──────── Recorded data ────────
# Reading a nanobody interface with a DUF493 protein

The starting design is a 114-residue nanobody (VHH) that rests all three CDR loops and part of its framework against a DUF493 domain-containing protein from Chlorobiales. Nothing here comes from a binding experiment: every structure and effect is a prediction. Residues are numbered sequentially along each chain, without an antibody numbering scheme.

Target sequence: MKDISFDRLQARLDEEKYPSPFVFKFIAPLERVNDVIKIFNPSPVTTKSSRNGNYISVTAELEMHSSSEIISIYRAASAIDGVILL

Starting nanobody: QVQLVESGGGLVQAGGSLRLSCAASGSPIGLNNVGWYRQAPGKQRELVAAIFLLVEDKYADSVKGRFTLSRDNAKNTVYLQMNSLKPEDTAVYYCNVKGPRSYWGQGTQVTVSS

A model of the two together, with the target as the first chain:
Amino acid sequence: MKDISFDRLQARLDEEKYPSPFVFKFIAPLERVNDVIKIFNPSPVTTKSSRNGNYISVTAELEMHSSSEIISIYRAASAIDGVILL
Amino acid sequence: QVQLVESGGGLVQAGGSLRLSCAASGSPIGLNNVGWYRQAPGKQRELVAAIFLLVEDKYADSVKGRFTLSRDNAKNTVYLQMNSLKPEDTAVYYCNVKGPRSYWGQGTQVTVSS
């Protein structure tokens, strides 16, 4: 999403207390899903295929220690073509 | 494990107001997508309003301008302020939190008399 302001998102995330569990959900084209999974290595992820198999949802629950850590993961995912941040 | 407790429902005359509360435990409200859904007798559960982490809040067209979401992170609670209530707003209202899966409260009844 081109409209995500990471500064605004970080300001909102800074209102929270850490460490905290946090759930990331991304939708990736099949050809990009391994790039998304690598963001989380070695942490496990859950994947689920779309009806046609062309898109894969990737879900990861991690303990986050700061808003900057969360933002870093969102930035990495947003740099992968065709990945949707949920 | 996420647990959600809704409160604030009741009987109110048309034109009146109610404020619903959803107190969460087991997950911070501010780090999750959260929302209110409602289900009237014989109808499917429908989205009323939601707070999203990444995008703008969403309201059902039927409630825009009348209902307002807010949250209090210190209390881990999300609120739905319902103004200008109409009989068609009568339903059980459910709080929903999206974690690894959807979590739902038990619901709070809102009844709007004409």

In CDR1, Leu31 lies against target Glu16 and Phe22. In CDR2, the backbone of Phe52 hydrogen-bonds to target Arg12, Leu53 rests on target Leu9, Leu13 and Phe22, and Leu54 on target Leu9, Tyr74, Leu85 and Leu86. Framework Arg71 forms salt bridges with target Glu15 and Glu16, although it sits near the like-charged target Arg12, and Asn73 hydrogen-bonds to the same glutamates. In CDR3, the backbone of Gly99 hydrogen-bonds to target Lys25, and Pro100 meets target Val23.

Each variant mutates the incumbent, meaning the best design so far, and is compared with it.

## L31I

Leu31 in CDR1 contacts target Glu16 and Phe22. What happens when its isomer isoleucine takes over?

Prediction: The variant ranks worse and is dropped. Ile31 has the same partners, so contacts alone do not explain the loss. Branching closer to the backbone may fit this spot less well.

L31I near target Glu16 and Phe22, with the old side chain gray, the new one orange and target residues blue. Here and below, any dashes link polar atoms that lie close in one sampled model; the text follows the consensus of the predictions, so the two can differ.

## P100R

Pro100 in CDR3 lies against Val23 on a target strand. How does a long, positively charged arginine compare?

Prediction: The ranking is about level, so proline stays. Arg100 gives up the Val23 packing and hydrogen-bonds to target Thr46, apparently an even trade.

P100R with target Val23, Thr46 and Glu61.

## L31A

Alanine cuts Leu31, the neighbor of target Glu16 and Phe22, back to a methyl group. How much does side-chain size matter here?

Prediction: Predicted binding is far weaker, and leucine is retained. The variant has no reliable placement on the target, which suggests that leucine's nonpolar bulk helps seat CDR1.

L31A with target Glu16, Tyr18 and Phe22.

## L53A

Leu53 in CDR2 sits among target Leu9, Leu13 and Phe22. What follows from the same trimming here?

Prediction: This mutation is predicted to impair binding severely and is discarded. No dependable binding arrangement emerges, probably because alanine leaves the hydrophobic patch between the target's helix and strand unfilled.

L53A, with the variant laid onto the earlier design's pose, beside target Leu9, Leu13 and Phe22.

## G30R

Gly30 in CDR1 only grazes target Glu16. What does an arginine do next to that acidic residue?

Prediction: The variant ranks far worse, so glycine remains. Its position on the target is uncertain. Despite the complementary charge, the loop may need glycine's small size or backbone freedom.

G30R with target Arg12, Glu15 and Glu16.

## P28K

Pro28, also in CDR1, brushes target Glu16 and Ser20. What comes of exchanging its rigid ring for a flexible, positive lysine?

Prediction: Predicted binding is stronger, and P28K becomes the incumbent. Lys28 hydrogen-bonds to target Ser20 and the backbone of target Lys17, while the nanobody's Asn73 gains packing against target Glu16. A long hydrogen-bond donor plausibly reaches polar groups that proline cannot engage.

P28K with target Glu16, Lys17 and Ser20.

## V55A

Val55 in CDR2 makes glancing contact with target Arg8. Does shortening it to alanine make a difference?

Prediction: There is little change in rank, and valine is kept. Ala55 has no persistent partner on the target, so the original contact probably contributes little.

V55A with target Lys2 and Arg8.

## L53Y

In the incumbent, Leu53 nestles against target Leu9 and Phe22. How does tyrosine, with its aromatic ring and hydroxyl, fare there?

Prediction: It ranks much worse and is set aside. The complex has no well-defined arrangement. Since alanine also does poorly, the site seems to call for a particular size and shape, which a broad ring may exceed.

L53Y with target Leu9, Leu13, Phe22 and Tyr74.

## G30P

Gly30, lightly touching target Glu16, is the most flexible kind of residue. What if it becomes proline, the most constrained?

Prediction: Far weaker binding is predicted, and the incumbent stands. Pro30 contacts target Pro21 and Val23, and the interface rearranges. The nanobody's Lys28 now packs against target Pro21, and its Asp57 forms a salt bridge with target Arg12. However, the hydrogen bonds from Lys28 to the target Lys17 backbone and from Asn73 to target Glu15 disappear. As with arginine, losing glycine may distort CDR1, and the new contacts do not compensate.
────────
What is needed is a word-for-word copy of the material above.

# Reading a nanobody interface with a DUF493 protein

The starting design is a 114-residue nanobody (VHH) that rests all three CDR loops and part of its framework against a DUF493 domain-containing protein from Chlorobiales. Nothing here comes from a binding experiment: every structure and effect is a prediction. Residues are numbered sequentially along each chain, without an antibody numbering scheme.

Target sequence: MKDISFDRLQARLDEEKYPSPFVFKFIAPLERVNDVIKIFNPSPVTTKSSRNGNYISVTAELEMHSSSEIISIYRAASAIDGVILL

Starting nanobody: QVQLVESGGGLVQAGGSLRLSCAASGSPIGLNNVGWYRQAPGKQRELVAAIFLLVEDKYADSVKGRFTLSRDNAKNTVYLQMNSLKPEDTAVYYCNVKGPRSYWGQGTQVTVSS

A model of the two together, with the target as the first chain:
Amino acid sequence: MKDISFDRLQARLDEEKYPSPFVFKFIAPLERVNDVIKIFNPSPVTTKSSRNGNYISVTAELEMHSSSEIISIYRAASAIDGVILL
Amino acid sequence: QVQLVESGGGLVQAGGSLRLSCAASGSPIGLNNVGWYRQAPGKQRELVAAIFLLVEDKYADSVKGRFTLSRDNAKNTVYLQMNSLKPEDTAVYYCNVKGPRSYWGQGTQVTVSS
């Protein structure tokens, strides 16, 4: 999403207390899903295929220690073509 | 494990107001997508309003301008302020939190008399 302001998102995330569990959900084209999974290595992820198999949802629950850590993961995912941040 | 407790429902005359509360435990409200859904007798559960982490809040067209979401992170609670209530707003209202899966409260009844 081109409209995500990471500064605004970080300001909102800074209102929270850490460490905290946090759930990331991304939708990736099949050809990009391994790039998304690598963001989380070695942490496990859950994947689920779309009806046609062309898109894969990737879900990861991690303990986050700061808003900057969360933002870093969102930035990495947003740099992968065709990945949707949920 | 996420647990959600809704409160604030009741009987109110048309034109009146109610404020619903959803107190969460087991997950911070501010780090999750959260929302209110409602289900009237014989109808499917429908989205009323939601707070999203990444995008703008969403309201059902039927409630825009009348209902307002807010949250209090210190209390881990999300609120739905319902103004200008109409009989068609009568339903059980459910709080929903999206974690690894959807979590739902038990619901709070809102009844709007004409």

In CDR1, Leu31 lies against target Glu16 and Phe22. In CDR2, the backbone of Phe52 hydrogen-bonds to target Arg12, Leu53 rests on target Leu9, Leu13 and Phe22, and Leu54 on target Leu9, Tyr74, Leu85 and Leu86. Framework Arg71 forms salt bridges with target Glu15 and Glu16, although it sits near the like-charged target Arg12, and Asn73 hydrogen-bonds to the same glutamates. In CDR3, the backbone of Gly99 hydrogen-bonds to target Lys25, and Pro100 meets target Val23.

Each variant mutates the incumbent, meaning the best design so far, and is compared with it.

## L31I

Leu31 in CDR1 contacts target Glu16 and Phe22. What happens when its isomer isoleucine takes over?

Prediction: The variant ranks worse and is dropped. Ile31 has the same partners, so contacts alone do not explain the loss. Branching closer to the backbone may fit this spot less well.

L31I near target Glu16 and Phe22, with the old side chain gray, the new one orange and target residues blue. Here and below, any dashes link polar atoms that lie close in one sampled model; the text follows the consensus of the predictions, so the two can differ.

## P100R

Pro100 in CDR3 lies against Val23 on a target strand. How does a long, positively charged arginine compare?

Prediction: The ranking is about level, so proline stays. Arg100 gives up the Val23 packing and hydrogen-bonds to target Thr46, apparently an even trade.

P100R with target Val23, Thr46 and Glu61.

## L31A

Alanine cuts Leu31, the neighbor of target Glu16 and Phe22, back to a methyl group. How much does side-chain size matter here?

Prediction: Predicted binding is far weaker, and leucine is retained. The variant has no reliable placement on the target, which suggests that leucine's nonpolar bulk helps seat CDR1.

L31A with target Glu16, Tyr18 and Phe22.

## L53A

Leu53 in CDR2 sits among target Leu9, Leu13 and Phe22. What follows from the same trimming here?

Prediction: This mutation is predicted to impair binding severely and is discarded. No dependable binding arrangement emerges, probably because alanine leaves the hydrophobic patch between the target's helix and strand unfilled.

L53A, with the variant laid onto the earlier design's pose, beside target Leu9, Leu13 and Phe22.

## G30R

Gly30 in CDR1 only grazes target Glu16. What does an arginine do next to that acidic residue?

Prediction: The variant ranks far worse, so glycine remains. Its position on the target is uncertain. Despite the complementary charge, the loop may need glycine's small size or backbone freedom.

G30R with target Arg12, Glu15 and Glu16.

## P28K

Pro28, also in CDR1, brushes target Glu16 and Ser20. What comes of exchanging its rigid ring for a flexible, positive lysine?

Prediction: Predicted binding is stronger, and P28K becomes the incumbent. Lys28 hydrogen-bonds to target Ser20 and the backbone of target Lys17, while the nanobody's Asn73 gains packing against target Glu16. A long hydrogen-bond donor plausibly reaches polar groups that proline cannot engage.

P28K with target Glu16, Lys17 and Ser20.

## V55A

Val55 in CDR2 makes glancing contact with target Arg8. Does shortening it to alanine make a difference?

Prediction: There is little change in rank, and valine is kept. Ala55 has no persistent partner on the target, so the original contact probably contributes little.

V55A with target Lys2 and Arg8.

## L53Y

In the incumbent, Leu53 nestles against target Leu9 and Phe22. How does tyrosine, with its aromatic ring and hydroxyl, fare there?

Prediction: It ranks much worse and is set aside. The complex has no well-defined arrangement. Since alanine also does poorly, the site seems to call for a particular size and shape, which a broad ring may exceed.

L53Y with target Leu9, Leu13, Phe22 and Tyr74.

## G30P

Gly30, lightly touching target Glu16, is the most flexible kind of residue. What if it becomes proline, the most constrained?

Prediction: Far weaker binding is predicted, and the incumbent stands. Pro30 contacts target Pro21 and Val23, and the interface rearranges. The nanobody's Lys28 now packs against target Pro21, and its Asp57 forms a salt bridge with target Arg12. However, the hydrogen bonds from Lys28 to the target Lys17 backbone and from Asn73 to target Glu15 disappear. As with arginine, losing glycine may distort CDR1, and the new contacts do not compensate.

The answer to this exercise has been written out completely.